XXXII - Os convivas de Mr. Richard Na mesma manhã em que se realizaram os acontecimentos narrados nos últimos capítulos, Mr. Whitestone, depois de muito lidar no jardim e na estufa, transplantando, mondando, alporcando, semeando, regando as várias plantas da sua colecção, com não pequeno detrimento de muitas, recolhera-se enfim ao gabinete, e por curiosidade abrira o volume da Vida e Opiniões de Tristram Shandy, mina inesgotável de prazer e de instrução para o bem-disposto gentleman. De cada vez que o lia – e raro era o período de vinte e quatro horas que passava sem o fazer – descobria no livro coisas novas, sérias, jocosas, filosóficas, de profundeza especulativa, de utilidade prática, tudo enfim. Mr.
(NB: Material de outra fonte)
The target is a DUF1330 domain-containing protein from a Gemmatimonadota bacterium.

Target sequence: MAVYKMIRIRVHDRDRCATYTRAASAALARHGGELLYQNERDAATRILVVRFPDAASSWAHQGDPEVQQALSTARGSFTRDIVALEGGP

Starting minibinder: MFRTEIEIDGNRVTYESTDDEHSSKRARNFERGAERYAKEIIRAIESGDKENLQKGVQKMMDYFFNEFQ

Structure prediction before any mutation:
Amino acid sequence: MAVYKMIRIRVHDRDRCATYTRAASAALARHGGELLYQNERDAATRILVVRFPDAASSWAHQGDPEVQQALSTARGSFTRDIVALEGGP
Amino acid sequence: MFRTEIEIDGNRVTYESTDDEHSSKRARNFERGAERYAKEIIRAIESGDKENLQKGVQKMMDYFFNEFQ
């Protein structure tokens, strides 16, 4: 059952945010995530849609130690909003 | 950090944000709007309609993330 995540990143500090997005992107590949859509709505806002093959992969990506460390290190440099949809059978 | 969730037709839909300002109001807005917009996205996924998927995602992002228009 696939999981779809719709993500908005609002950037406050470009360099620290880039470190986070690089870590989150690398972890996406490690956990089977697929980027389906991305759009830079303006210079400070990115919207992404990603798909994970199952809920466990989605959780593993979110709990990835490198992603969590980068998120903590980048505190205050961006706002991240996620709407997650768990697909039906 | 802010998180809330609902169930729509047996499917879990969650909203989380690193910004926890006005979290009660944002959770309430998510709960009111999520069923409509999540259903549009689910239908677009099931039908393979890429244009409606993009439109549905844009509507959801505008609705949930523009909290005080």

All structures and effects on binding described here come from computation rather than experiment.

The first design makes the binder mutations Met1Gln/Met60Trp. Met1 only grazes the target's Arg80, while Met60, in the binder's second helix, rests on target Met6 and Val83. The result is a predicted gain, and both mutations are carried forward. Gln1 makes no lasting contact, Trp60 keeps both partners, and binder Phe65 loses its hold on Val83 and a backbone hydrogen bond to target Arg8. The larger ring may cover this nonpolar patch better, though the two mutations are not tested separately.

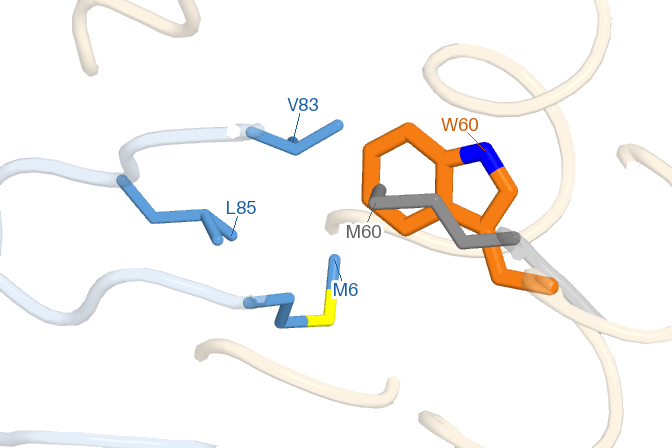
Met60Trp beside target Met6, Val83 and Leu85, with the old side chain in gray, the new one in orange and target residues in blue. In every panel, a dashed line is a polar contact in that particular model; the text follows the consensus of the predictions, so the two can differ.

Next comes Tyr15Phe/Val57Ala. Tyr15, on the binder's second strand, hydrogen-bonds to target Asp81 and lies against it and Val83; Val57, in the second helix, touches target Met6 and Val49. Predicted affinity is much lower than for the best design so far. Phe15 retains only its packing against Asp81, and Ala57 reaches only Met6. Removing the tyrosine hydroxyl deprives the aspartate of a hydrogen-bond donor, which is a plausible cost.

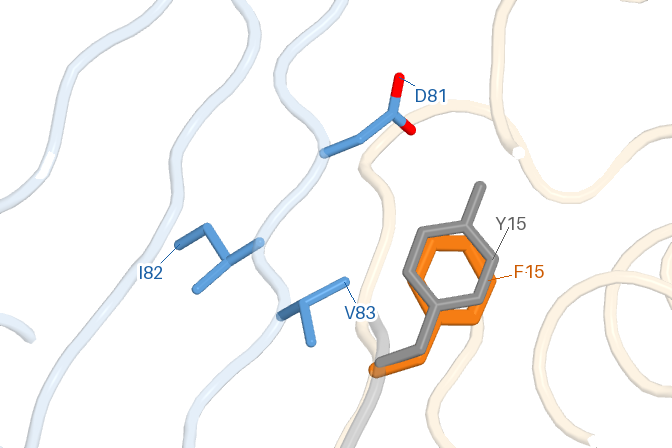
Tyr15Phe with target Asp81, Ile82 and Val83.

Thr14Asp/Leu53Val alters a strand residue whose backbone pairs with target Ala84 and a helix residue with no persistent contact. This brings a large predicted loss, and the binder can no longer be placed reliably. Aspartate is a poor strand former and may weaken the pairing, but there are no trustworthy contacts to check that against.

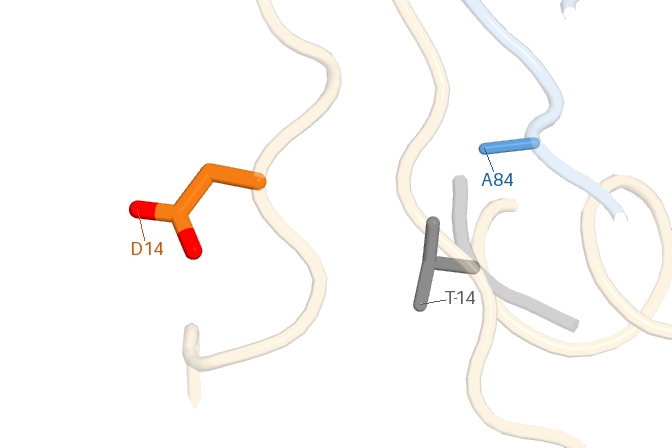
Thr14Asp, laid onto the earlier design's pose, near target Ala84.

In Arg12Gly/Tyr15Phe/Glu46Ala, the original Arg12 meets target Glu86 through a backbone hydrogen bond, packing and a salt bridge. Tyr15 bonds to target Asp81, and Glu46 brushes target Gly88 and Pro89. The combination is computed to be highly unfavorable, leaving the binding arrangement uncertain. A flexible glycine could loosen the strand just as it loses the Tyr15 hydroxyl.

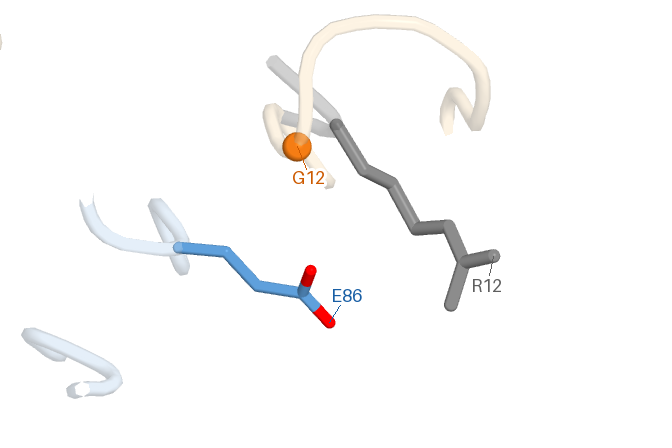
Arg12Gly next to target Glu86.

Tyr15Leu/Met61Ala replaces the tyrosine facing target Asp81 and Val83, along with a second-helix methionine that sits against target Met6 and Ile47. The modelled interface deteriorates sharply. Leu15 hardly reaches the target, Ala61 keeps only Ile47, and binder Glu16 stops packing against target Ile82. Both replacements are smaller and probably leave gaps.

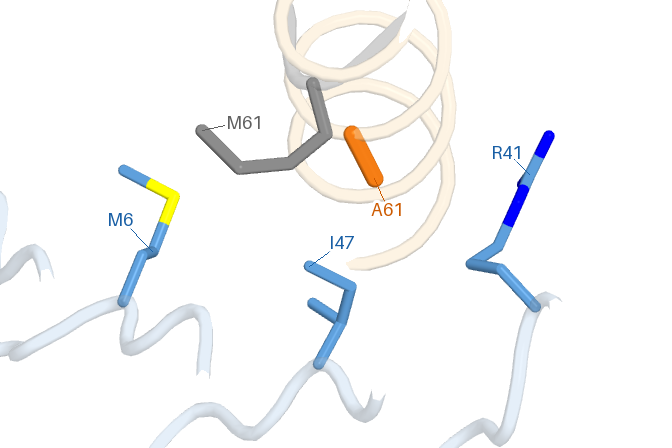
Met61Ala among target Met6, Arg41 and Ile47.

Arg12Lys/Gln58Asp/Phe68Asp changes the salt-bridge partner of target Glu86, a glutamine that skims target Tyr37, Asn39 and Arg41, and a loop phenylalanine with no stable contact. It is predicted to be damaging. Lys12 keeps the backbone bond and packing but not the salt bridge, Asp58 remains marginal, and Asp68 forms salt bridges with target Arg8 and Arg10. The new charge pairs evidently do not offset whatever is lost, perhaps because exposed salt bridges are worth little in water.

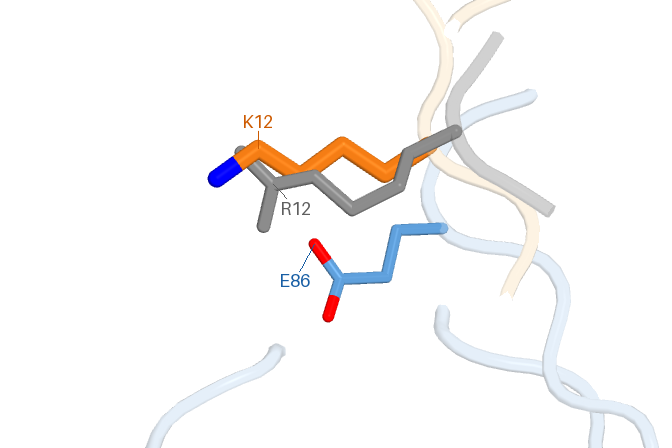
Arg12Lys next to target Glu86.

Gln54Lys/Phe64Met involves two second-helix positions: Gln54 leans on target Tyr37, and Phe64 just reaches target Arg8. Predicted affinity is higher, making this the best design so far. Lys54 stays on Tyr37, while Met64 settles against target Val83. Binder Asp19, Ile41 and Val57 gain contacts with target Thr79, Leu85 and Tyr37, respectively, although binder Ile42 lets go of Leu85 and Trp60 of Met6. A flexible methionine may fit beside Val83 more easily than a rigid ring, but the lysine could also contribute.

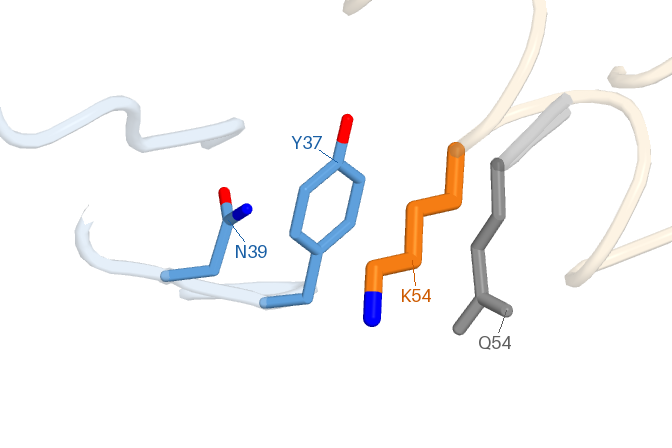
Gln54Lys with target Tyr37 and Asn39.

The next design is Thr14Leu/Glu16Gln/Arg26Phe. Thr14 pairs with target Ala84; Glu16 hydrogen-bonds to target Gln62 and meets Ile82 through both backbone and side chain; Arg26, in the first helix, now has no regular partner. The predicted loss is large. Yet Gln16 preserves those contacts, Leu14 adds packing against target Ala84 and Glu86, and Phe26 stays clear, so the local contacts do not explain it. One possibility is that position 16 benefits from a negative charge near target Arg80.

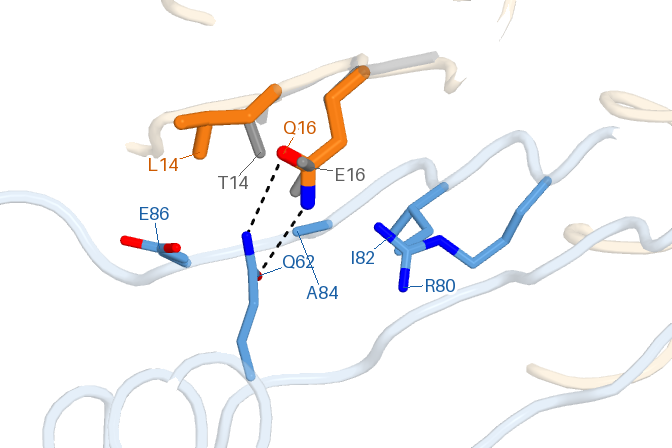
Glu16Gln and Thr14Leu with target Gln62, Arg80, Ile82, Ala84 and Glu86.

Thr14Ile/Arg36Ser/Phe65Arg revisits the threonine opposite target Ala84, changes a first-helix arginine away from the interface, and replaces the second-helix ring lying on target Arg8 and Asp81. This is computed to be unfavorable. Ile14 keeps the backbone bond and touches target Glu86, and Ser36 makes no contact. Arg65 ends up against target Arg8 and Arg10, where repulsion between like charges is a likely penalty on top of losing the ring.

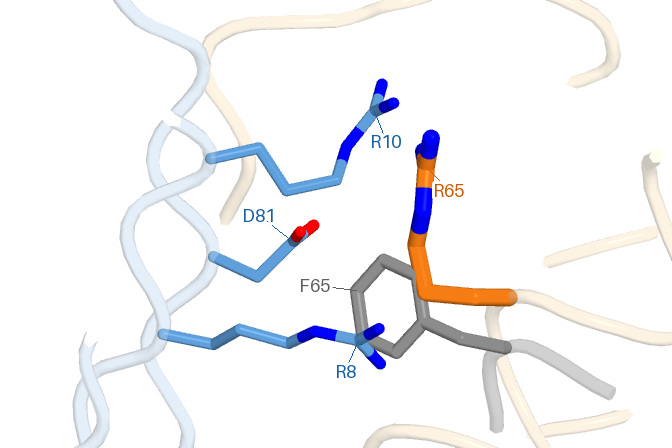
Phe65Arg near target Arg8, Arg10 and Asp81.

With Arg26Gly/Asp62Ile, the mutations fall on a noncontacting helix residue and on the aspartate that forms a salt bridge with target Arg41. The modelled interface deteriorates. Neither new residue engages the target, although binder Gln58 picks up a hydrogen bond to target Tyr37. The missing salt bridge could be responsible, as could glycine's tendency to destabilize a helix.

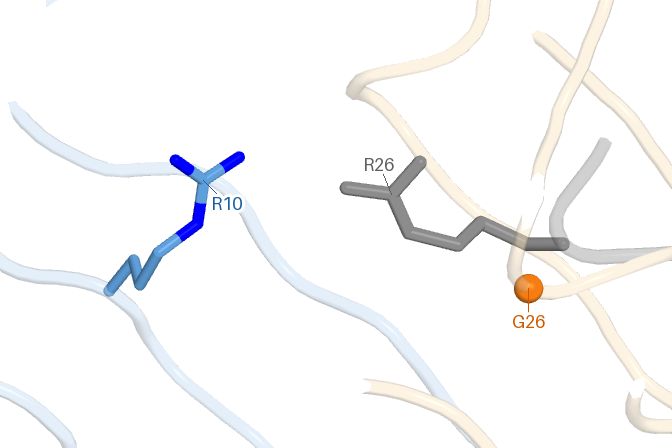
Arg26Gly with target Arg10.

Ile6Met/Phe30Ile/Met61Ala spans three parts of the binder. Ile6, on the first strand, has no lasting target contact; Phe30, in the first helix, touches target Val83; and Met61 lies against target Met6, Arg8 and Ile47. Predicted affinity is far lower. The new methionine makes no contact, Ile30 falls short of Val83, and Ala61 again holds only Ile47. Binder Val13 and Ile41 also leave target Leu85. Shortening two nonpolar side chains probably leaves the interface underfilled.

Richard mostrava-se intimamente convencido da opinião expressa por o próprio Sterne, a respeito desta obra singular e de difícil classificação: «O verdadeiro Shandeísmo dilata os pulmões e o coração», diz ele algures, «e, à maneira de todas as afecções que participam desta propriedade, faz com que o sangue e os outros guias vitais do corpo corram livremente em seus canais e que gire livre e desimpedida a roda da vida.»
Ora efectivamente meia hora de leitura de uma página humorística de Sterne era em Mr. Richard remédio eficaz contra melancolias e contrariedades na vida.
Abrira Mr. Richard o livro ao acaso e lia agora a página em que se diz como o pai de Tristram, ao saber da morte de um dos filhos, encontrara lenitivo em lhe ser este acontecimento pretexto para considerações filosóficas a respeito da morte. – «Um bem que encadeasse a língua de meu pai», diz Tristram, «e um infortúnio que a soltasse, eram quase iguais para ele, e às vezes era o infortúnio o mais apreciado dos dois.»
Estas palavras deram que pensar a Mr.